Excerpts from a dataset
[Start of section]
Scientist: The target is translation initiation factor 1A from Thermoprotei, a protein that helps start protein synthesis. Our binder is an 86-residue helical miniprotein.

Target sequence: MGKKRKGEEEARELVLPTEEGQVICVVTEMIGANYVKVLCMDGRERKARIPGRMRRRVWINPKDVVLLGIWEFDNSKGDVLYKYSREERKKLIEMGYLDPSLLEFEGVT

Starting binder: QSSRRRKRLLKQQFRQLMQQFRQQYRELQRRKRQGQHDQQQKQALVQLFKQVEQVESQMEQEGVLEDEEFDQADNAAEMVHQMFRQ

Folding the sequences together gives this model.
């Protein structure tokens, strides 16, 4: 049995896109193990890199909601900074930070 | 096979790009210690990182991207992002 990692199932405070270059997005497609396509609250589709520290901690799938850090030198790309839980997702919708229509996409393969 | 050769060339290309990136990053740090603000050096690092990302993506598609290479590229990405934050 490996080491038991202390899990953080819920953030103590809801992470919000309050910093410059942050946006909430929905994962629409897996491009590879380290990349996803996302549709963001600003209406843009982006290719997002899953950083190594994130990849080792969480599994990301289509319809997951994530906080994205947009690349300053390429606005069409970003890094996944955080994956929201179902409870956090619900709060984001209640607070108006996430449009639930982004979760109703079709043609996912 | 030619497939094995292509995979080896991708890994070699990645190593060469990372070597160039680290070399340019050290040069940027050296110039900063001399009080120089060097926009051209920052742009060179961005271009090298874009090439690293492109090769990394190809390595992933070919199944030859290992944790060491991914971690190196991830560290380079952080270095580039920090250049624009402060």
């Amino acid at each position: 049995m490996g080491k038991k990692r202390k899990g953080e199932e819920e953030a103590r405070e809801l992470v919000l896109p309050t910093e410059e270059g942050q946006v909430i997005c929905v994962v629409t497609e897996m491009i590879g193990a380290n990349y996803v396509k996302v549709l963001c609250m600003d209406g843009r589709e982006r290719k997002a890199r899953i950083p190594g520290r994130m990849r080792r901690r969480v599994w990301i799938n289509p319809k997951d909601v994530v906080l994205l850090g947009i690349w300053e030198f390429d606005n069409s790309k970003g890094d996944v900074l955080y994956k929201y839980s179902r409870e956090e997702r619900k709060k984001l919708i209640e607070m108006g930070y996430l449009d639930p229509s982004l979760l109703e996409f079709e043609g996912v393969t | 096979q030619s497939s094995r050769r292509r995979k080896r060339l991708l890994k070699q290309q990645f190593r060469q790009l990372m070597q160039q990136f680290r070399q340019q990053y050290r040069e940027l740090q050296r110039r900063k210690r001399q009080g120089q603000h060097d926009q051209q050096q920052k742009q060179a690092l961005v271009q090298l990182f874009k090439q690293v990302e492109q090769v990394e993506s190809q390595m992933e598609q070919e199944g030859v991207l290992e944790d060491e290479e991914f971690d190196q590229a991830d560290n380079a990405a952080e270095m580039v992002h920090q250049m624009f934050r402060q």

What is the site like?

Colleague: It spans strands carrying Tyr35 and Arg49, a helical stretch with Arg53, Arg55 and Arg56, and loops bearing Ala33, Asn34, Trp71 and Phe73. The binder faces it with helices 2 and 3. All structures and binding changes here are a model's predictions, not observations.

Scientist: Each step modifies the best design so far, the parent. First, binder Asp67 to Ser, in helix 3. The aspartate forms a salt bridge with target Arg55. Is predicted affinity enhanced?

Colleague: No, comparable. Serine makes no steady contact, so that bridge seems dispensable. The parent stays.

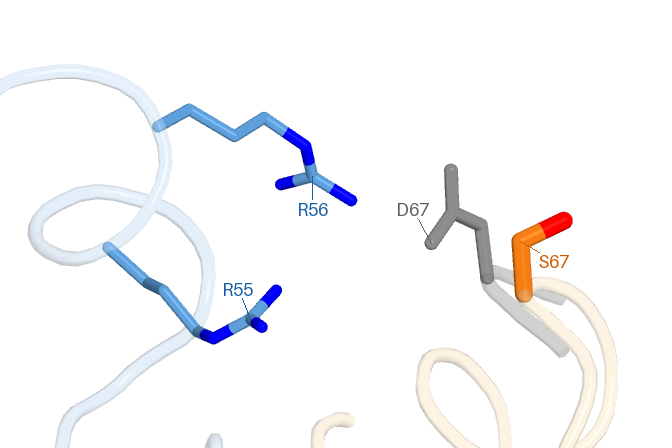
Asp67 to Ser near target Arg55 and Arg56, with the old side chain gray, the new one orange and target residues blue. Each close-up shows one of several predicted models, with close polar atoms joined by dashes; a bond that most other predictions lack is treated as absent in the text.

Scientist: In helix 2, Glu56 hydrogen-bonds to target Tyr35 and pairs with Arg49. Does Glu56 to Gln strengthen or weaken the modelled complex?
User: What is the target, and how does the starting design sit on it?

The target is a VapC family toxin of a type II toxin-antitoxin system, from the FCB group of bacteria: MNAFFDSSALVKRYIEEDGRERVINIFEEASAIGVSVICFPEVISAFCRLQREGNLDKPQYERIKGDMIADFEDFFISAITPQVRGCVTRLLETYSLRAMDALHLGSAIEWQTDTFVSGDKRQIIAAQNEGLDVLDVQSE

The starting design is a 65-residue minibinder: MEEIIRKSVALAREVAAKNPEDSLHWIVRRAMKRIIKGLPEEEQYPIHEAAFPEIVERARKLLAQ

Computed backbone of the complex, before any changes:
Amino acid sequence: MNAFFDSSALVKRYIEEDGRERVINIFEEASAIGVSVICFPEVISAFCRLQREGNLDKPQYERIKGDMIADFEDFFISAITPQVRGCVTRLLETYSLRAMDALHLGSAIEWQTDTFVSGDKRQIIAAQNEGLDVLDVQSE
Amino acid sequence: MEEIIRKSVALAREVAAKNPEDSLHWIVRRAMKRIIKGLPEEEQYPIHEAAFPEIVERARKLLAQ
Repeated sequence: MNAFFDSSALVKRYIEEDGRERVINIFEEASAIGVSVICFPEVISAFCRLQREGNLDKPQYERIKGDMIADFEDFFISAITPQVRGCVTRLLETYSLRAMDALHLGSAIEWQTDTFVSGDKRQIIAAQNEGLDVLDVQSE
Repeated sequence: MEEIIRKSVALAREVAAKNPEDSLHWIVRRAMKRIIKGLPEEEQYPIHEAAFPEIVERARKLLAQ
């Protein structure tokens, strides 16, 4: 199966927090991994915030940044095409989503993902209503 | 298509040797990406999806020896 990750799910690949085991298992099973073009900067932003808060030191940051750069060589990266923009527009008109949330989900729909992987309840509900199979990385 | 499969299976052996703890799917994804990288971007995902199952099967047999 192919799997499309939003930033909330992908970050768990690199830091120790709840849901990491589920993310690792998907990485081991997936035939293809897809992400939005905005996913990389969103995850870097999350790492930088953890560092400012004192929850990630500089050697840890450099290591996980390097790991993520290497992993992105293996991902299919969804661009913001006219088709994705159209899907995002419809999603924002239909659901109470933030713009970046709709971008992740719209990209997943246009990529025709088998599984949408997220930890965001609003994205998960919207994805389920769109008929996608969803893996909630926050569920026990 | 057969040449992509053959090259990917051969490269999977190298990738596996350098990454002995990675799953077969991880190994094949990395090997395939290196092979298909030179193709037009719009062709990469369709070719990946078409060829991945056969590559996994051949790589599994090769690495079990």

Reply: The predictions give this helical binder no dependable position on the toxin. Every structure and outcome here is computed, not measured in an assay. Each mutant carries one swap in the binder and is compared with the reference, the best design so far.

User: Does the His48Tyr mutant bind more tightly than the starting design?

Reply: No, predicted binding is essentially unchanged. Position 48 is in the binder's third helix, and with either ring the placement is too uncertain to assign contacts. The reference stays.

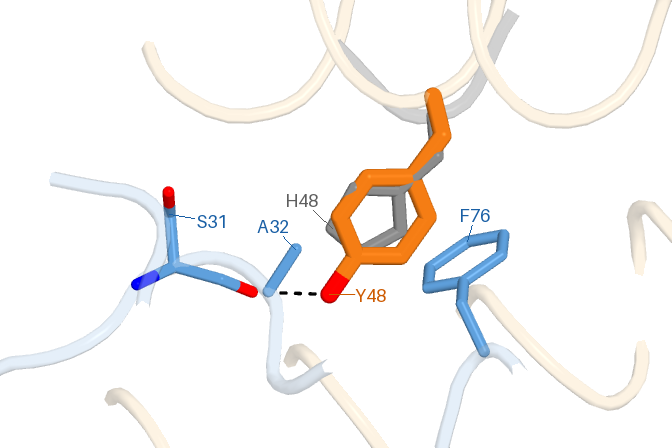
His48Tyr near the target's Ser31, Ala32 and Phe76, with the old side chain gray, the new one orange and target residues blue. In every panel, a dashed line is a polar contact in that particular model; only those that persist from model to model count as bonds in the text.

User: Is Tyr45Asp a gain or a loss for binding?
[End of section]
▶ **What you should do**:
Copy, please, exactly the lines that start at the first line of the data and end at the line containing "16, 4: 049995896109193990890199909601900074930070", both kept and no others.

▶ **Response**:
Scientist: The target is translation initiation factor 1A from Thermoprotei, a protein that helps start protein synthesis. Our binder is an 86-residue helical miniprotein.

Target sequence: MGKKRKGEEEARELVLPTEEGQVICVVTEMIGANYVKVLCMDGRERKARIPGRMRRRVWINPKDVVLLGIWEFDNSKGDVLYKYSREERKKLIEMGYLDPSLLEFEGVT

Starting binder: QSSRRRKRLLKQQFRQLMQQFRQQYRELQRRKRQGQHDQQQKQALVQLFKQVEQVESQMEQEGVLEDEEFDQADNAAEMVHQMFRQ

Folding the sequences together gives this model.
């Protein structure tokens, strides 16, 4: 049995896109193990890199909601900074930070 | 096979790009210690990182991207992002 990692199932405070270059997005497609396509609250589709520290901690799938850090030198790309839980997702919708229509996409393969 | 050769060339290309990136990053740090603000050096690092990302993506598609290479590229990405934050 490996080491038991202390899990953080819920953030103590809801992470919000309050910093410059942050946006909430929905994962629409897996491009590879380290990349996803996302549709963001600003209406843009982006290719997002899953950083190594994130990849080792969480599994990301289509319809997951994530906080994205947009690349300053390429606005069409970003890094996944955080994956929201179902409870956090619900709060984001209640607070108006996430449009639930982004979760109703079709043609996912 | 030619497939094995292509995979080896991708890994070699990645190593060469990372070597160039680290070399340019050290040069940027050296110039900063001399009080120089060097926009051209920052742009060179961005271009090298874009090439690293492109090769990394190809390595992933070919199944030859290992944790060491991914971690190196991830560290380079952080270095580039920090250049624009402060």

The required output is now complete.